● **EXERCISE DETAILS**: Transcribe the listing verbatim. Do not carry over any pictures.

● **DATA SUPPLIED**:
* * * * * * * * *

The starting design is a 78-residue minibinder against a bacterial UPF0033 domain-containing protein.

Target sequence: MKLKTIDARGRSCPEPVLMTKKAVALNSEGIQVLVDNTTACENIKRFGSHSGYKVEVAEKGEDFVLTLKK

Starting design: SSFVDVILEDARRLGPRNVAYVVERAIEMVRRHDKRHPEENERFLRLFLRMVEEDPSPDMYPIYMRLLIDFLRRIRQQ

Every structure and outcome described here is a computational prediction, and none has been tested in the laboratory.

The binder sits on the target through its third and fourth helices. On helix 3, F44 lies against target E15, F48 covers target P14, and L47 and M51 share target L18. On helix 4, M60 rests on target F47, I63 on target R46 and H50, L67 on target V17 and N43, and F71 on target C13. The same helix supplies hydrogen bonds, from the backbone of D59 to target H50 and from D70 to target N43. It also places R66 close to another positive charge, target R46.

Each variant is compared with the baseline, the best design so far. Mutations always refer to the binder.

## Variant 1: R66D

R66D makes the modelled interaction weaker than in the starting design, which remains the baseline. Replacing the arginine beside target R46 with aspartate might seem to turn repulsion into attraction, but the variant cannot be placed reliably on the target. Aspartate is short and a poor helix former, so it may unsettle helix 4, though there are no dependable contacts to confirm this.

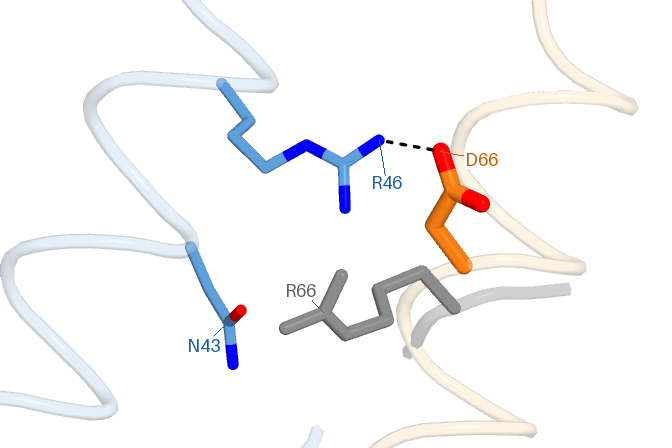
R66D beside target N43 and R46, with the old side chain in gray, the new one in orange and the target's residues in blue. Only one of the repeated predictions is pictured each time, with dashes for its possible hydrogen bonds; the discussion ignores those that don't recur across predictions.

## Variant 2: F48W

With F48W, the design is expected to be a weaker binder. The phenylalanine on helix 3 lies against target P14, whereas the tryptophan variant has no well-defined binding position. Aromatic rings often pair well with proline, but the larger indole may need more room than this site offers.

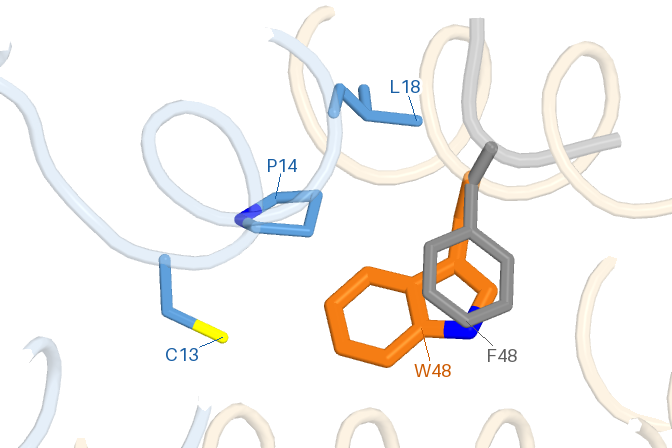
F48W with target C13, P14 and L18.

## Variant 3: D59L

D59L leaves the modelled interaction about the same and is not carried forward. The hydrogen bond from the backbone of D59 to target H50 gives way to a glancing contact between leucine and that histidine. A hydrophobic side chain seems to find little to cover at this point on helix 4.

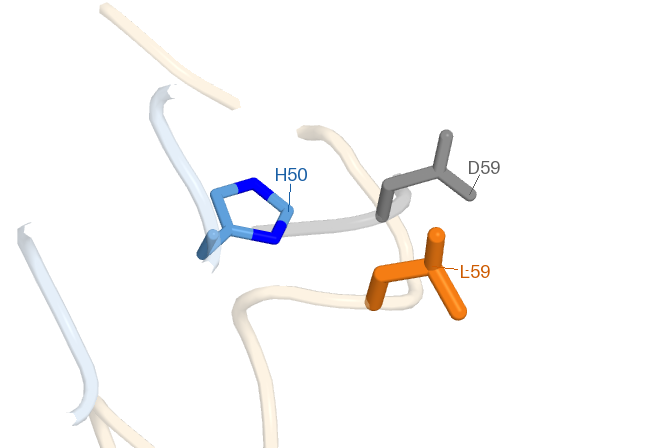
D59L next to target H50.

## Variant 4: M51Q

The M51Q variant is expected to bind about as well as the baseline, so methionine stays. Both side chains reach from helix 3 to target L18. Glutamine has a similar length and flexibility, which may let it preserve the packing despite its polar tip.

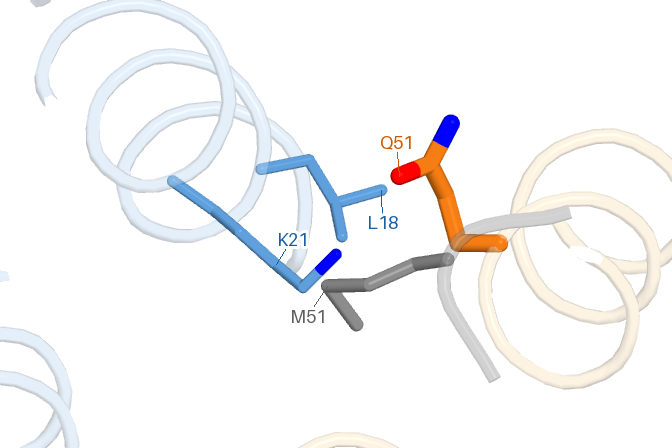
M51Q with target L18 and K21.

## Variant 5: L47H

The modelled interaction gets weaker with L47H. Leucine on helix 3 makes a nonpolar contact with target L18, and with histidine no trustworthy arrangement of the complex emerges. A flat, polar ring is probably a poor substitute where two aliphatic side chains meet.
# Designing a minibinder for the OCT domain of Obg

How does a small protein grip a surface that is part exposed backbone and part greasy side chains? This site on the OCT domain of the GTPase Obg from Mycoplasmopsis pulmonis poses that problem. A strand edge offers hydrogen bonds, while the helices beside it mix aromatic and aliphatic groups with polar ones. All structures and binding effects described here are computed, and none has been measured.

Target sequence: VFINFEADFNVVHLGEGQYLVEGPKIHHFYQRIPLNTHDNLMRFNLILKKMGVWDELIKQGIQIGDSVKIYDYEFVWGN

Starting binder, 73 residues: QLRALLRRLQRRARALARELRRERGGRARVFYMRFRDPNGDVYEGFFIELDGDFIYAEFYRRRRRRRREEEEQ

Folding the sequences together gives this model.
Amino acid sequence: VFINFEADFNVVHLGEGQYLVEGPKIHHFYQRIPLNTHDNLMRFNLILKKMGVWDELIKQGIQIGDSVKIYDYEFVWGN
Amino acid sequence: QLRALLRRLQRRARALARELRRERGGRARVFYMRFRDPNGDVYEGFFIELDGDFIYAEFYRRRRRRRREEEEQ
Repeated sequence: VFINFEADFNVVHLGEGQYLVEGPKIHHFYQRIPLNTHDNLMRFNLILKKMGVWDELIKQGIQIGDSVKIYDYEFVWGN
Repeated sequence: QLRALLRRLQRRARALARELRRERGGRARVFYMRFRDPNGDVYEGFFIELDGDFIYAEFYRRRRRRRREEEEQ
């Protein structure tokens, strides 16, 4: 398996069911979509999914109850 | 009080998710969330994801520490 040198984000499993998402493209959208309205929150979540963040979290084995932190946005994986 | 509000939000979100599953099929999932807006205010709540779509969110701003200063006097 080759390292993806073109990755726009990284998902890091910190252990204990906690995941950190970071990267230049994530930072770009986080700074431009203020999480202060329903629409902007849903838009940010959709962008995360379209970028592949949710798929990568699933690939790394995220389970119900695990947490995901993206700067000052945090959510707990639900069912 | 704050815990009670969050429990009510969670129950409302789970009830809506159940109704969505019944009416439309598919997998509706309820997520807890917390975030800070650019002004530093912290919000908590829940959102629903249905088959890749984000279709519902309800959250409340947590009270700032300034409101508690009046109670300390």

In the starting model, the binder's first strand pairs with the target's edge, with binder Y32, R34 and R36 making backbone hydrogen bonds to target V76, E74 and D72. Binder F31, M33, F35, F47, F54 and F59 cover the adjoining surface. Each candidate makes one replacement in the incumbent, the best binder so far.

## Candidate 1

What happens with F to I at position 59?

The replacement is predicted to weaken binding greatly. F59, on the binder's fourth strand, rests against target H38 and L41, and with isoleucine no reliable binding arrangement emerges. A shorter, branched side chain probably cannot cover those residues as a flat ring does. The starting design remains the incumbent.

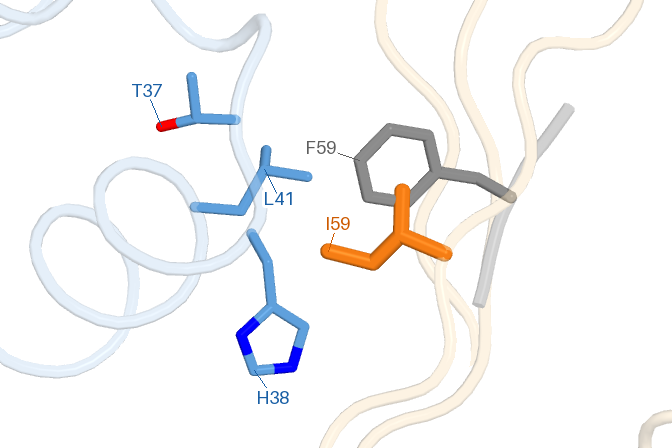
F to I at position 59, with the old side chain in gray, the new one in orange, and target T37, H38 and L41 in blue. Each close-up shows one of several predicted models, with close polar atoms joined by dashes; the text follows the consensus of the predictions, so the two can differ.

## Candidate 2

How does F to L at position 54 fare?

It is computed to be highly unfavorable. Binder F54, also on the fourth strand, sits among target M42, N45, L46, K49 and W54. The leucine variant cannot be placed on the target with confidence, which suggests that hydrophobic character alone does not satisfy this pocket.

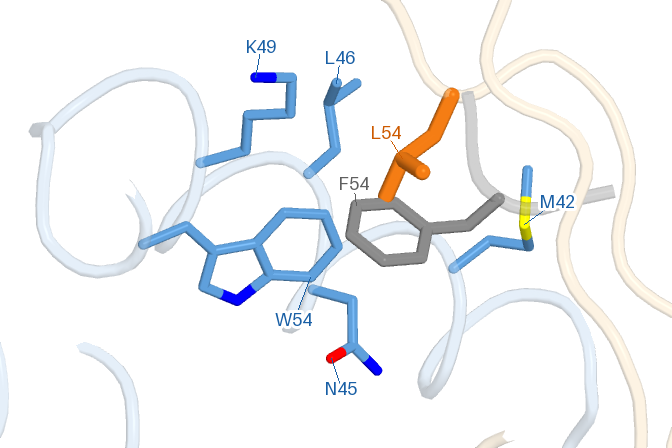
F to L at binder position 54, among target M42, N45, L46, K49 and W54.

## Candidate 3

* * * * * * * * *

● **ANSWER TO THIS TASK**:
The starting design is a 78-residue minibinder against a bacterial UPF0033 domain-containing protein.

Target sequence: MKLKTIDARGRSCPEPVLMTKKAVALNSEGIQVLVDNTTACENIKRFGSHSGYKVEVAEKGEDFVLTLKK

Starting design: SSFVDVILEDARRLGPRNVAYVVERAIEMVRRHDKRHPEENERFLRLFLRMVEEDPSPDMYPIYMRLLIDFLRRIRQQ

Every structure and outcome described here is a computational prediction, and none has been tested in the laboratory.

The binder sits on the target through its third and fourth helices. On helix 3, F44 lies against target E15, F48 covers target P14, and L47 and M51 share target L18. On helix 4, M60 rests on target F47, I63 on target R46 and H50, L67 on target V17 and N43, and F71 on target C13. The same helix supplies hydrogen bonds, from the backbone of D59 to target H50 and from D70 to target N43. It also places R66 close to another positive charge, target R46.

Each variant is compared with the baseline, the best design so far. Mutations always refer to the binder.

## Variant 1: R66D

R66D makes the modelled interaction weaker than in the starting design, which remains the baseline. Replacing the arginine beside target R46 with aspartate might seem to turn repulsion into attraction, but the variant cannot be placed reliably on the target. Aspartate is short and a poor helix former, so it may unsettle helix 4, though there are no dependable contacts to confirm this.

R66D beside target N43 and R46, with the old side chain in gray, the new one in orange and the target's residues in blue. Only one of the repeated predictions is pictured each time, with dashes for its possible hydrogen bonds; the discussion ignores those that don't recur across predictions.

## Variant 2: F48W

With F48W, the design is expected to be a weaker binder. The phenylalanine on helix 3 lies against target P14, whereas the tryptophan variant has no well-defined binding position. Aromatic rings often pair well with proline, but the larger indole may need more room than this site offers.

F48W with target C13, P14 and L18.

## Variant 3: D59L

D59L leaves the modelled interaction about the same and is not carried forward. The hydrogen bond from the backbone of D59 to target H50 gives way to a glancing contact between leucine and that histidine. A hydrophobic side chain seems to find little to cover at this point on helix 4.

D59L next to target H50.

## Variant 4: M51Q

The M51Q variant is expected to bind about as well as the baseline, so methionine stays. Both side chains reach from helix 3 to target L18. Glutamine has a similar length and flexibility, which may let it preserve the packing despite its polar tip.

M51Q with target L18 and K21.

## Variant 5: L47H

The modelled interaction gets weaker with L47H. Leucine on helix 3 makes a nonpolar contact with target L18, and with histidine no trustworthy arrangement of the complex emerges. A flat, polar ring is probably a poor substitute where two aliphatic side chains meet.
# Designing a minibinder for the OCT domain of Obg

How does a small protein grip a surface that is part exposed backbone and part greasy side chains? This site on the OCT domain of the GTPase Obg from Mycoplasmopsis pulmonis poses that problem. A strand edge offers hydrogen bonds, while the helices beside it mix aromatic and aliphatic groups with polar ones. All structures and binding effects described here are computed, and none has been measured.

Target sequence: VFINFEADFNVVHLGEGQYLVEGPKIHHFYQRIPLNTHDNLMRFNLILKKMGVWDELIKQGIQIGDSVKIYDYEFVWGN

Starting binder, 73 residues: QLRALLRRLQRRARALARELRRERGGRARVFYMRFRDPNGDVYEGFFIELDGDFIYAEFYRRRRRRRREEEEQ

Folding the sequences together gives this model.
Amino acid sequence: VFINFEADFNVVHLGEGQYLVEGPKIHHFYQRIPLNTHDNLMRFNLILKKMGVWDELIKQGIQIGDSVKIYDYEFVWGN
Amino acid sequence: QLRALLRRLQRRARALARELRRERGGRARVFYMRFRDPNGDVYEGFFIELDGDFIYAEFYRRRRRRRREEEEQ
Repeated sequence: VFINFEADFNVVHLGEGQYLVEGPKIHHFYQRIPLNTHDNLMRFNLILKKMGVWDELIKQGIQIGDSVKIYDYEFVWGN
Repeated sequence: QLRALLRRLQRRARALARELRRERGGRARVFYMRFRDPNGDVYEGFFIELDGDFIYAEFYRRRRRRRREEEEQ
């Protein structure tokens, strides 16, 4: 398996069911979509999914109850 | 009080998710969330994801520490 040198984000499993998402493209959208309205929150979540963040979290084995932190946005994986 | 509000939000979100599953099929999932807006205010709540779509969110701003200063006097 080759390292993806073109990755726009990284998902890091910190252990204990906690995941950190970071990267230049994530930072770009986080700074431009203020999480202060329903629409902007849903838009940010959709962008995360379209970028592949949710798929990568699933690939790394995220389970119900695990947490995901993206700067000052945090959510707990639900069912 | 704050815990009670969050429990009510969670129950409302789970009830809506159940109704969505019944009416439309598919997998509706309820997520807890917390975030800070650019002004530093912290919000908590829940959102629903249905088959890749984000279709519902309800959250409340947590009270700032300034409101508690009046109670300390």

In the starting model, the binder's first strand pairs with the target's edge, with binder Y32, R34 and R36 making backbone hydrogen bonds to target V76, E74 and D72. Binder F31, M33, F35, F47, F54 and F59 cover the adjoining surface. Each candidate makes one replacement in the incumbent, the best binder so far.

## Candidate 1

What happens with F to I at position 59?

The replacement is predicted to weaken binding greatly. F59, on the binder's fourth strand, rests against target H38 and L41, and with isoleucine no reliable binding arrangement emerges. A shorter, branched side chain probably cannot cover those residues as a flat ring does. The starting design remains the incumbent.

F to I at position 59, with the old side chain in gray, the new one in orange, and target T37, H38 and L41 in blue. Each close-up shows one of several predicted models, with close polar atoms joined by dashes; the text follows the consensus of the predictions, so the two can differ.

## Candidate 2

How does F to L at position 54 fare?

It is computed to be highly unfavorable. Binder F54, also on the fourth strand, sits among target M42, N45, L46, K49 and W54. The leucine variant cannot be placed on the target with confidence, which suggests that hydrophobic character alone does not satisfy this pocket.

F to L at binder position 54, among target M42, N45, L46, K49 and W54.

## Candidate 3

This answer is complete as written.